Gauging ocean Organic Carbon fluxes using Autonomous Robotic Technologies
Climate change driven by CO2 emissions from human activities is a significant challenge facing mankind. An important component of Earth’s carbon cycle is the ocean’s biological carbon pump; without it atmospheric CO2 would be ~50% higher than it is now.
The biological carbon pump consists of sinking organic matter which is remineralised back into CO2 in the deep ocean. The depth at which remineralisation occurs is the main factor affecting the amount of organic carbon stored in the ocean.

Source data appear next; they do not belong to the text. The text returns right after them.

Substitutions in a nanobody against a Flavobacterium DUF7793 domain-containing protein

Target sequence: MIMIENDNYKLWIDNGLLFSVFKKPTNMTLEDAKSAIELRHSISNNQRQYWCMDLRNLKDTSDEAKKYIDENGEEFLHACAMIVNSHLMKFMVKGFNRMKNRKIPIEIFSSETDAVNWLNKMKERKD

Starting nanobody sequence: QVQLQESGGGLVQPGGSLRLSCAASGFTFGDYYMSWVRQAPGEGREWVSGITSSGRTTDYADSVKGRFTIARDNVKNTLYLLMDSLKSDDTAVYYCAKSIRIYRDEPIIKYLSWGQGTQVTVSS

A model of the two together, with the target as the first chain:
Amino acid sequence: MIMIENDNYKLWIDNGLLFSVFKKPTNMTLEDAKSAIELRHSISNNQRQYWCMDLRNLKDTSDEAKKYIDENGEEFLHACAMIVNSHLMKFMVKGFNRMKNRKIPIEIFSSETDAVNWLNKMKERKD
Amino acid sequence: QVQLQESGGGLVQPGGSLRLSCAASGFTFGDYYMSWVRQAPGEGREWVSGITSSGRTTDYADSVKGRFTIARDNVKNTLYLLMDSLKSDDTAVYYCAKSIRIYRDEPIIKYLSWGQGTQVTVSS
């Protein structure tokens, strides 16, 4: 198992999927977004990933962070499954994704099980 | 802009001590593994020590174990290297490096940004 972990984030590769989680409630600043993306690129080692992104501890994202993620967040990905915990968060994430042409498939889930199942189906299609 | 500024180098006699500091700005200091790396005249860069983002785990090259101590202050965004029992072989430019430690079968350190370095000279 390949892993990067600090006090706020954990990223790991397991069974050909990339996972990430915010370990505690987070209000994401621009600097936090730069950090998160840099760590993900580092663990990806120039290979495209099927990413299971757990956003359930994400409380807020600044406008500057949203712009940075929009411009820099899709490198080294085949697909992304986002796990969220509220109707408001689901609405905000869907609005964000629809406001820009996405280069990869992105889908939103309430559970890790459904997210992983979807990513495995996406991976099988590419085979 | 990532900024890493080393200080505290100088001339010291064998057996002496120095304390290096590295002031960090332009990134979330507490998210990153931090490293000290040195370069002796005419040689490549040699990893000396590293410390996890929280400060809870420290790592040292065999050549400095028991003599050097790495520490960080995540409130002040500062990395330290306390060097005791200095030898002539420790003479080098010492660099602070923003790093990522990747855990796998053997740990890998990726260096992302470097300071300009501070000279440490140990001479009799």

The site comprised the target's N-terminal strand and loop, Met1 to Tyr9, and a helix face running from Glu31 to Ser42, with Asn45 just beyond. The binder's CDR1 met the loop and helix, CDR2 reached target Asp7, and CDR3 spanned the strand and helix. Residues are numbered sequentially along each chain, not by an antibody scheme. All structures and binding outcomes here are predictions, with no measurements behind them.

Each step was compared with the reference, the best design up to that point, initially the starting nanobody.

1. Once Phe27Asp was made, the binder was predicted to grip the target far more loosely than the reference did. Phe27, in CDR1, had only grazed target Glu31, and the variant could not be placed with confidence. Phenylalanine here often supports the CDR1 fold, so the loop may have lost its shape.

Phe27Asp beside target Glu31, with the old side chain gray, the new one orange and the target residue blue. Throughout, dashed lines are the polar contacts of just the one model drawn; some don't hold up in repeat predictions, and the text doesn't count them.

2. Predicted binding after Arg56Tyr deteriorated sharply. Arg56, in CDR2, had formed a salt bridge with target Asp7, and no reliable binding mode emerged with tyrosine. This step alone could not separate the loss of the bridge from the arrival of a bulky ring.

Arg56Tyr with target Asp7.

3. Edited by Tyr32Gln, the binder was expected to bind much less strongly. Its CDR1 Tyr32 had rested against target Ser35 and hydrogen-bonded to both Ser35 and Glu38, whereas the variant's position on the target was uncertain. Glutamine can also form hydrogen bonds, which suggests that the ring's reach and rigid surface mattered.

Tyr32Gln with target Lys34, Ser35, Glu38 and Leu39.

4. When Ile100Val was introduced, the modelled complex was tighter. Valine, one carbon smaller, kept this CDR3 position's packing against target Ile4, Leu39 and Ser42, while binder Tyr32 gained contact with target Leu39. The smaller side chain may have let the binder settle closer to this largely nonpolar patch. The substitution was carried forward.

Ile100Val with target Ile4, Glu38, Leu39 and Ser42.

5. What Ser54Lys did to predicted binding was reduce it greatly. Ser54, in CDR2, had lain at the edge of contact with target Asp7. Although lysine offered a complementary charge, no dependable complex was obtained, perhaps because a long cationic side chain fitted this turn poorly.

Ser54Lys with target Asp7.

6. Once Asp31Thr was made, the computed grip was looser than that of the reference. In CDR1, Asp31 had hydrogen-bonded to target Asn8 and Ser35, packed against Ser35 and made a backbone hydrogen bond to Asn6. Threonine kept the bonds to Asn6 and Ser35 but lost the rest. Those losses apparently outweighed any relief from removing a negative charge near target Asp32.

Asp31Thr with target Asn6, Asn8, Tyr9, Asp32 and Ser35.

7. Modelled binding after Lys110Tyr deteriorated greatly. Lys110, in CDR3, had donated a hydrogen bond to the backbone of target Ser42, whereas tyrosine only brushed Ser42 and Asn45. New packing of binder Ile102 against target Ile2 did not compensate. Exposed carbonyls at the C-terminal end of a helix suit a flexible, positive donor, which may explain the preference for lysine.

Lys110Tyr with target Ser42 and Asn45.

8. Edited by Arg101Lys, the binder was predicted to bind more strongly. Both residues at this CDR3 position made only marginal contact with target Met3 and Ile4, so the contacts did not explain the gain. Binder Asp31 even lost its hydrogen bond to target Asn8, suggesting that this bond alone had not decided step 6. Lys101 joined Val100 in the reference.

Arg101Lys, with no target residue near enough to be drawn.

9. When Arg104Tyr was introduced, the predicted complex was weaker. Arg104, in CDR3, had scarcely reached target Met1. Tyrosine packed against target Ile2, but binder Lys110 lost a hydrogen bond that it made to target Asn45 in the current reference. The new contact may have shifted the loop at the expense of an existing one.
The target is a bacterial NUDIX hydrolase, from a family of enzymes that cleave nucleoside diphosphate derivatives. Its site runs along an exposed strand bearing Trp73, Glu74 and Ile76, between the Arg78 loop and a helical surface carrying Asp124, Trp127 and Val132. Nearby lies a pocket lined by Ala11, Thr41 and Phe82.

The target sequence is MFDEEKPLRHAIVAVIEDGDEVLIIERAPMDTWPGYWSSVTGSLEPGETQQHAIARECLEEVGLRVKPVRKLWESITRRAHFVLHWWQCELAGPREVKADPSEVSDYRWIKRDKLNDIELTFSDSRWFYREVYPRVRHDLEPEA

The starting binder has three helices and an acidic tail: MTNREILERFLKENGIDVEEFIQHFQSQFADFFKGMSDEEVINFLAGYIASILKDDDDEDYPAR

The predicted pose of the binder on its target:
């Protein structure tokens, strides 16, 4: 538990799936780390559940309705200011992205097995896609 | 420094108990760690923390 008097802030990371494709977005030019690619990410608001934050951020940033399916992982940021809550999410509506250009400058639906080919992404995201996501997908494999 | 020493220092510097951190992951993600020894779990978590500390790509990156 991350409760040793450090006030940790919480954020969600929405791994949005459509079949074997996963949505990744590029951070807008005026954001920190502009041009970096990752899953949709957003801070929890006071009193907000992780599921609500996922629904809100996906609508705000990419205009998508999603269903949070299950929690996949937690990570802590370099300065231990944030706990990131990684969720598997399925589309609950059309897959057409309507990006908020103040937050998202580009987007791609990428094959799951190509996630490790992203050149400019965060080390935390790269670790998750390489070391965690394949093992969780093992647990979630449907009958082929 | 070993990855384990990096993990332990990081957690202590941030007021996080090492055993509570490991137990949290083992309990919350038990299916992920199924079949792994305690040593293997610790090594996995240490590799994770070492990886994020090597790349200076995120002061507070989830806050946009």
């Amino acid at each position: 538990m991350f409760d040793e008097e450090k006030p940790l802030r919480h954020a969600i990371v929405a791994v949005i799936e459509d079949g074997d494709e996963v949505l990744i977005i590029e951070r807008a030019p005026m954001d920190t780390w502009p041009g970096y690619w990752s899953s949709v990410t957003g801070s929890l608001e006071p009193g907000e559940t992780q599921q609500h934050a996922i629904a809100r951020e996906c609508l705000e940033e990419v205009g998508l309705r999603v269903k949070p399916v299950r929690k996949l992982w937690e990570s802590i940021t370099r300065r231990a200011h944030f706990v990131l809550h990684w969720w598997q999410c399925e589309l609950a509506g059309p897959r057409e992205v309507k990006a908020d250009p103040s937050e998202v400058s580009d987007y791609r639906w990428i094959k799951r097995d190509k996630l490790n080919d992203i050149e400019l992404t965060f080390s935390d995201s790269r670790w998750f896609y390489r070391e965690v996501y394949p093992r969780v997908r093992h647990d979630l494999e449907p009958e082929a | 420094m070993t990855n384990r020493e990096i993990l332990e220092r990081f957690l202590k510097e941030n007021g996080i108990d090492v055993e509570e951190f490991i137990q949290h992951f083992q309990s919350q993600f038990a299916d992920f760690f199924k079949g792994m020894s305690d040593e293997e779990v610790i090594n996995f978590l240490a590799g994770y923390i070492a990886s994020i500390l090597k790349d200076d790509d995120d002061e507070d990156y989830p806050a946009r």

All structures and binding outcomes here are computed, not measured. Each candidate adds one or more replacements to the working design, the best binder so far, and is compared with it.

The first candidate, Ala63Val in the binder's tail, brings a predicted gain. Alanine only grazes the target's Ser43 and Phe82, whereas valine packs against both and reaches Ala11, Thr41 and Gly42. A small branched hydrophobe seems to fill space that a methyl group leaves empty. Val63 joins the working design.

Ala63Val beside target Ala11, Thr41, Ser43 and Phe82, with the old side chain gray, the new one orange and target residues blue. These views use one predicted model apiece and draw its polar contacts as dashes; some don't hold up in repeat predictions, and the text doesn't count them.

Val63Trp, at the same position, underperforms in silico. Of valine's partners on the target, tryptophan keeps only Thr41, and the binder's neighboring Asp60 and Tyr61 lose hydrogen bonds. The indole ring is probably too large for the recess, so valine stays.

Currently we do not understand how or why remineralisation depth varies in time, which limits our ability to make robust predictions of how the future carbon cycle, and hence our climate, will change into the future. This is mainly due to the challenges of measuring remineralisation depth using conventional methods– a barrier which autonomous underwater vehicles, such as gliders, are able to overcome by providing high frequency data over long periods.
In GOCART, glider deployments will be used to establish the characteristics and significance of temporal variability in organic carbon flux and remineralisation depth. This will give new insights into the factors driving variability in remineralisation depth, ultimately leading to development of a new model parameterisation incorporating temporal variability.
GOCART represents a significant advance in quantifying temporal variability in remineralisation depth, which is key to reducing uncertainty in model predictions of ocean carbon storage, and yet currently almost entirely unknown.
Phase 1 will involve deploying gliders in the Southern Ocean near South Georgia in collaboration with the COMICS programme.
The GOCART project led by Stephanie Henson at the National Oceanography Centre is an ERC Consolidator Grant project. The aim is to investigate temporal variability in the biological carbon pump and will run from September 2017-August 2022.
This project has recieved funding from the European Research Council (ERC) under the Horizon 2020 research and innovation programme (grant agreement number 724416).